Third question: Do Converts view Lifers differently? Maybe. The fact is that if you are an adult convert or maybe an older teenage convert, you made a choice to join the LDS Church. Lifers just grew up in the Church — they were socialized (programmed?) to be good Mormons. Statistics show that most people who are in a particular denomination grew up in that denomination. So some Converts may think Converts made the choice, sometimes a difficult one, to join the LDS Church, whereas Lifers are only LDS because they just happened to be born into an LDS home. Lifers just kind of go with the flow, while Converts boldly pursue a chosen path.

So do LDS lifers feel like they ever made a choice to be LDS? That could be in the ongoing sense of every week you make the choice to show up at church on Sunday, or it could be a striking spiritual experience or testimony moment that is the foundation of their continued activity in the Church, much like a convert often goes through.

Final question: Do converts become Ex-Mormons any differently than LDS lifers become Ex-Mormons? I have never really thought of this angle before. One item would be whether Converts are more likely than Lifers to formally exit or to do a soft exit (go totally inactive), and I’m thinking here of a Convert who is fully socialized into life as an active Mormon for several years. I’m guessing the percentages are about the same.

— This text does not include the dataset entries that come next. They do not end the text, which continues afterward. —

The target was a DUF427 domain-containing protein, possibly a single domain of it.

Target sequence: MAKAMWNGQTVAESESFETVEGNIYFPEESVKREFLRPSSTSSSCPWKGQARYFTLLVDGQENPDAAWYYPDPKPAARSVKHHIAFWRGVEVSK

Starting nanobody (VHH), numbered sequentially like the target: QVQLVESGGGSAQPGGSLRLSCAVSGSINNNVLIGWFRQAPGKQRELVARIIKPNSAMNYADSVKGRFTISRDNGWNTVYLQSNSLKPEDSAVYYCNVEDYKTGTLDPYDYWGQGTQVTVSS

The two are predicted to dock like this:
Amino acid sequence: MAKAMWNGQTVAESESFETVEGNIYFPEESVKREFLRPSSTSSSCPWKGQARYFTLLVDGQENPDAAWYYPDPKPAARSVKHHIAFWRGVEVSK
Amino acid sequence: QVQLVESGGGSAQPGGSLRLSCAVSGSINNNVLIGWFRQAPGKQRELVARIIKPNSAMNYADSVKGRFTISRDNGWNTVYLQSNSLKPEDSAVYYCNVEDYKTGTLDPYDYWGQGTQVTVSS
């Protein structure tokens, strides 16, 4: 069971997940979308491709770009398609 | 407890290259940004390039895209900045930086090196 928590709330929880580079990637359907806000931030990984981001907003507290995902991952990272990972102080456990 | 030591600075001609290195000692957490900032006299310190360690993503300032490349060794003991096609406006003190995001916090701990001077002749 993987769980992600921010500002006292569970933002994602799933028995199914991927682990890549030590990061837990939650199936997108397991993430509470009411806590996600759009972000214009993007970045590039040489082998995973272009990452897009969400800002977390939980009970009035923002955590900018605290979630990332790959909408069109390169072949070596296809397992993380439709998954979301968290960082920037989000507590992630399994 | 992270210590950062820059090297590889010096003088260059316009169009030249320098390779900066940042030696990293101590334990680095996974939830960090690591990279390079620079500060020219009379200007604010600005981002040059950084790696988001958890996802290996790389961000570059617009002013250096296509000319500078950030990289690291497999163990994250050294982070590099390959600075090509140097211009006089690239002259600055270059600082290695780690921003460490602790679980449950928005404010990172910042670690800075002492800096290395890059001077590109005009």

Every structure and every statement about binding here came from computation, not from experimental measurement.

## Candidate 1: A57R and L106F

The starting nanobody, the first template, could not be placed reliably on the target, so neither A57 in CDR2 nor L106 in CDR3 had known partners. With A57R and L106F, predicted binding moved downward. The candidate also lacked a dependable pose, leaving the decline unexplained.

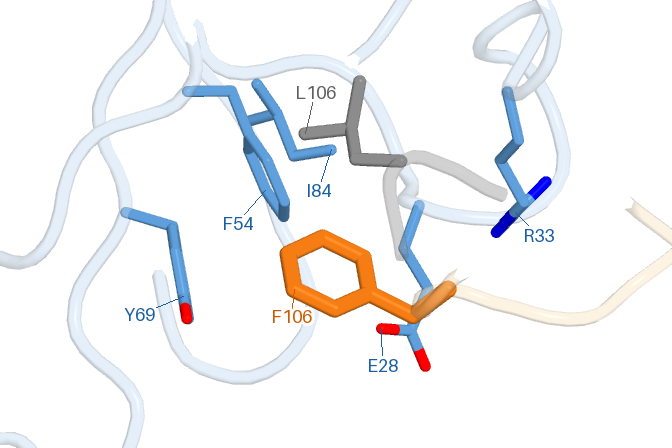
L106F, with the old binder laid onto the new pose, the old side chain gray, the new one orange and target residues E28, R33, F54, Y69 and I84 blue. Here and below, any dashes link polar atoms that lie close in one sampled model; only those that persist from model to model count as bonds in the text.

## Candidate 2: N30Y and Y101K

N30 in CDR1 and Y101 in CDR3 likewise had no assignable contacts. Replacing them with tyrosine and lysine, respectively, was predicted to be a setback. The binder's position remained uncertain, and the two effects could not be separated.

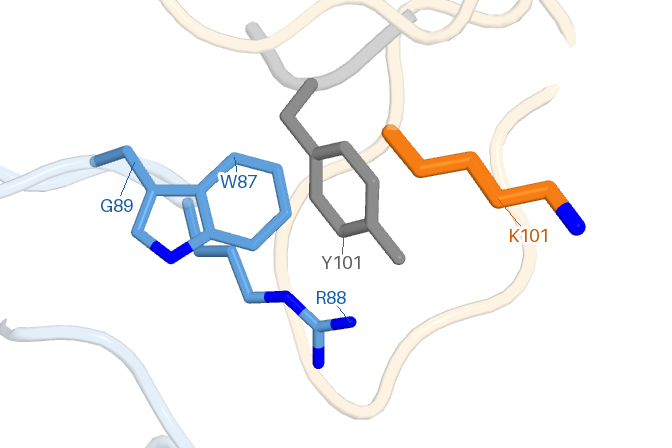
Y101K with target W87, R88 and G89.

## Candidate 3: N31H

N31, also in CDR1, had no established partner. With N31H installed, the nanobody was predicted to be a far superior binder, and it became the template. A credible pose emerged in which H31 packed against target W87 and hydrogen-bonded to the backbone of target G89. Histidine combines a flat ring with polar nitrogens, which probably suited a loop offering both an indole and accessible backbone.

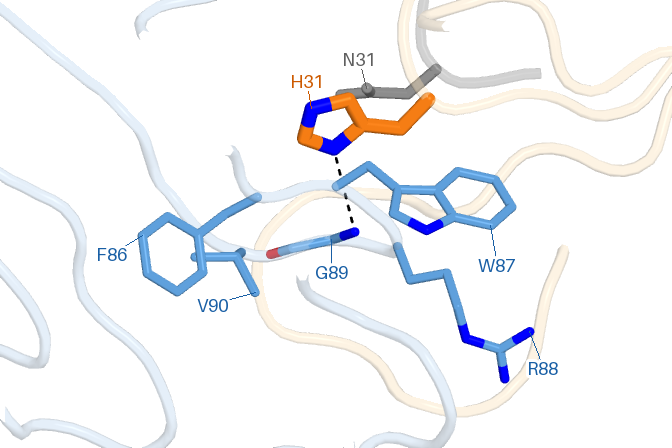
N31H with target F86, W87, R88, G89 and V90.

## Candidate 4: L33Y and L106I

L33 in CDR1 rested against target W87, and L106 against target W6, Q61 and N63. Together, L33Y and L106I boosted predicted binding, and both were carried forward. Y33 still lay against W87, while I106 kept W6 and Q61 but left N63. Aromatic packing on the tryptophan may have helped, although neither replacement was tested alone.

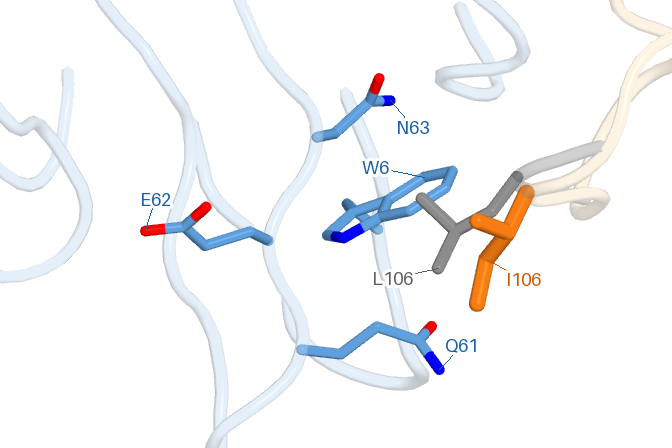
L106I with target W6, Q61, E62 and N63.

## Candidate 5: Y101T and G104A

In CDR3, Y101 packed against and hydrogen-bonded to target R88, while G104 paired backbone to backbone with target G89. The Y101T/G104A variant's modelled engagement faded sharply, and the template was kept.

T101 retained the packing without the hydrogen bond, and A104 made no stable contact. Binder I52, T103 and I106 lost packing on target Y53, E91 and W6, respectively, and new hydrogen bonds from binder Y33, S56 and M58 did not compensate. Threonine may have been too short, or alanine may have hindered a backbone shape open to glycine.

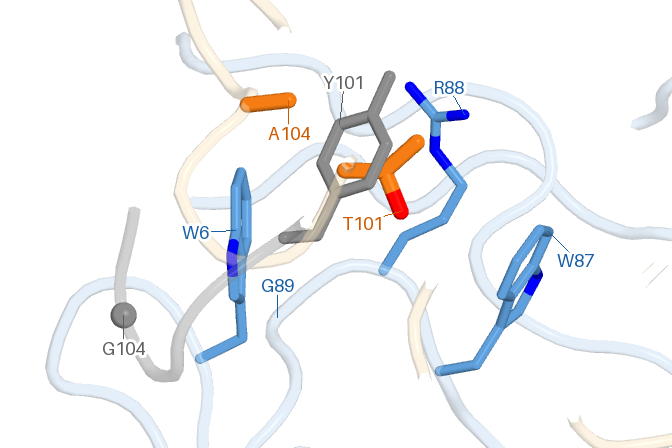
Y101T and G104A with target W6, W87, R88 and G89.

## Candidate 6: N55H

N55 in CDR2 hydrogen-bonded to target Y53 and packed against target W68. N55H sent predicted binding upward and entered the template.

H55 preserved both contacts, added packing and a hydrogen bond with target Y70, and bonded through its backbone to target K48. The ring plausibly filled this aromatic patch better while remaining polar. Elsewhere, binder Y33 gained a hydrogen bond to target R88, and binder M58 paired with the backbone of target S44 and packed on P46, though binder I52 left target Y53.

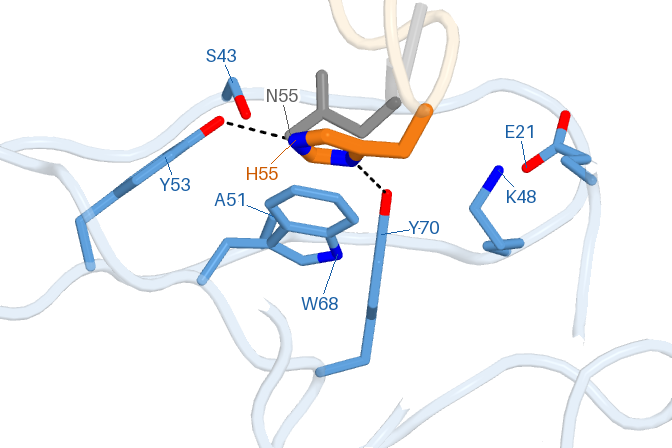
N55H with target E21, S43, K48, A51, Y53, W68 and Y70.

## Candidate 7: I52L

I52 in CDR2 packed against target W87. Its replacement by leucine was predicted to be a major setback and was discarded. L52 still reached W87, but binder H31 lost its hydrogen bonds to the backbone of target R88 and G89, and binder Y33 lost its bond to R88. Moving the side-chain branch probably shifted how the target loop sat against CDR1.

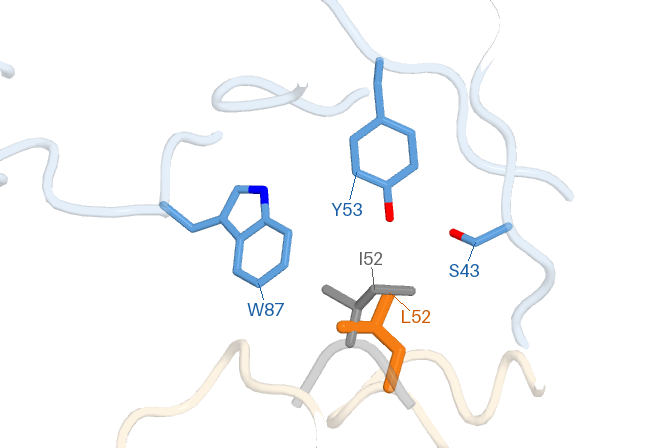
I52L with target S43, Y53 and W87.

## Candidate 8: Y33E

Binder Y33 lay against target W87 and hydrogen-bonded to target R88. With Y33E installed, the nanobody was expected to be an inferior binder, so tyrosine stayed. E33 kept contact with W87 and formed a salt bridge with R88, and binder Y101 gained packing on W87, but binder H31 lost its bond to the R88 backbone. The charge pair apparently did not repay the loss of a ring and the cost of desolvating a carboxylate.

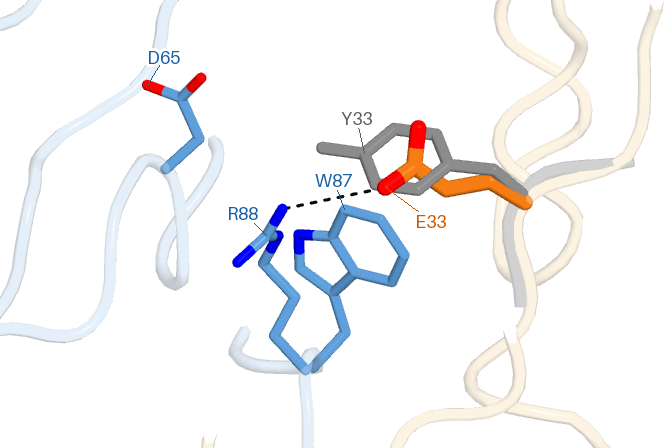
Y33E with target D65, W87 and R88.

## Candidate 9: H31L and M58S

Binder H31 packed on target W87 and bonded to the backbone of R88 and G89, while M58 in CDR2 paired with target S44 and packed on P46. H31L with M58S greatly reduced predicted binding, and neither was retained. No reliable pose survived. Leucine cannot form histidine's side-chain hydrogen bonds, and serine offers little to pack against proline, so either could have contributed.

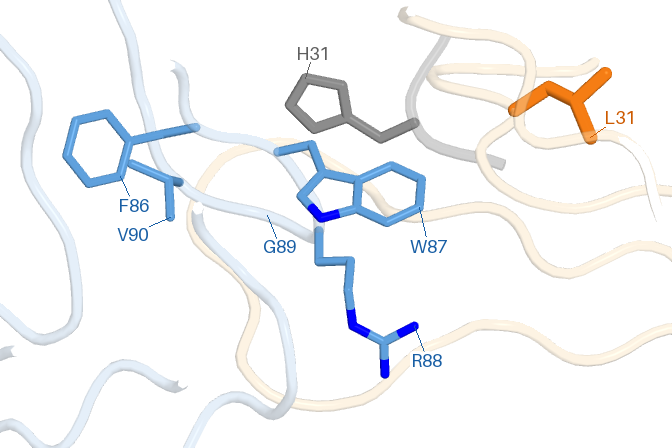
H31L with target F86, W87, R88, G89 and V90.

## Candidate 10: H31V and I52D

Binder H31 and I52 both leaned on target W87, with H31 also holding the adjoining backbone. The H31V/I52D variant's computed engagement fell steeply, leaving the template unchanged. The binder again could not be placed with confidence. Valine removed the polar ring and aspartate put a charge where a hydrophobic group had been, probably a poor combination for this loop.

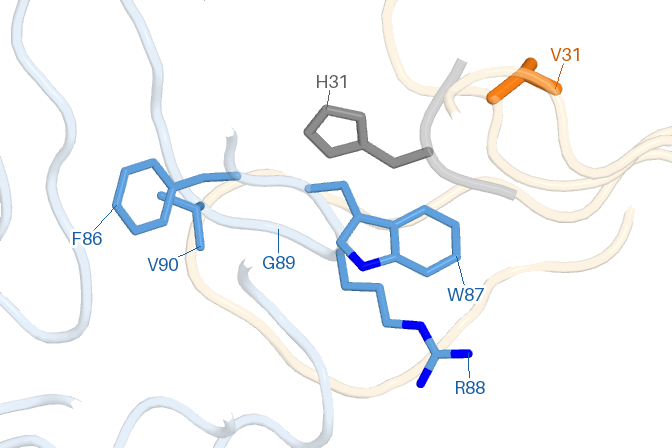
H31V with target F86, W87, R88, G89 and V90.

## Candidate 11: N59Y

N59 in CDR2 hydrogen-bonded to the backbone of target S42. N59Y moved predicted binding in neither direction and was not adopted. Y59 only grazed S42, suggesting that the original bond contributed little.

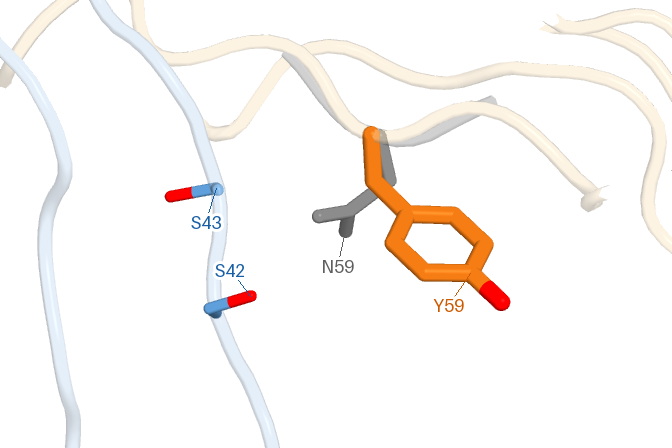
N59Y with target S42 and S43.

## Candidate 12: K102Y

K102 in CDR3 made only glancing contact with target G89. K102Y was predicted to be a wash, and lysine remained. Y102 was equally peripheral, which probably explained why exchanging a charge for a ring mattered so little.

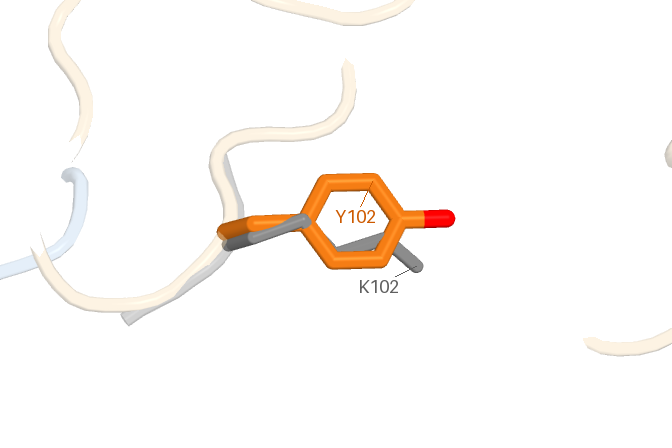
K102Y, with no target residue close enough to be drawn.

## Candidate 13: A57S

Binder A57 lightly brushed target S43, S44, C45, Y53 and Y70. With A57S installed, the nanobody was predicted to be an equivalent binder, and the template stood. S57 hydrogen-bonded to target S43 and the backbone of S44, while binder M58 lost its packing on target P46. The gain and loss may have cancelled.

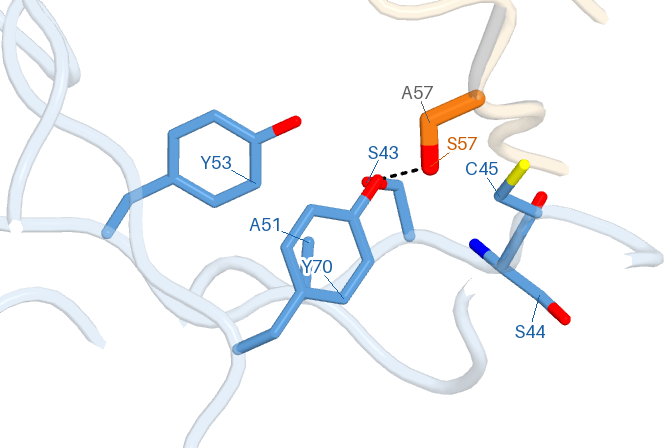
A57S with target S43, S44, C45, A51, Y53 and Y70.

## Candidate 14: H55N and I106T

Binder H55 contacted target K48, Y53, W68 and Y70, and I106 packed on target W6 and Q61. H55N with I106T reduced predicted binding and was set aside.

A second item would be whether the issues that lead a Convert to exit are any different from the issues that lead a Lifer to exit. And honestly, I don’t have any clear idea whether there is any distinction here.

A third issue is whether the post-Mormon experience of a Convert who exits the Church is any different from the post-Mormon experience of a Lifer. I think that in some cases a Convert has a pre-Mormon mode of living that he/she can sort of revert to, but hey after you’ve been a Mormon a few years I suspect the post-Mormon you is rather different from the pre-Mormon you. Hopefully a better you. Lifers who exit are entering a brave new world, but by the time they do a full exit I imagine they are excited, not anxious, about their upcoming post-Mormon life. I’m sure some Lifers are going to weigh in on this one. Some may miss the community and the potluck dinners and church basketball, others are just happy to leave meetings and tithing and coffee-less mornings behind.

Okay Lifers and Converts, share your views and experience.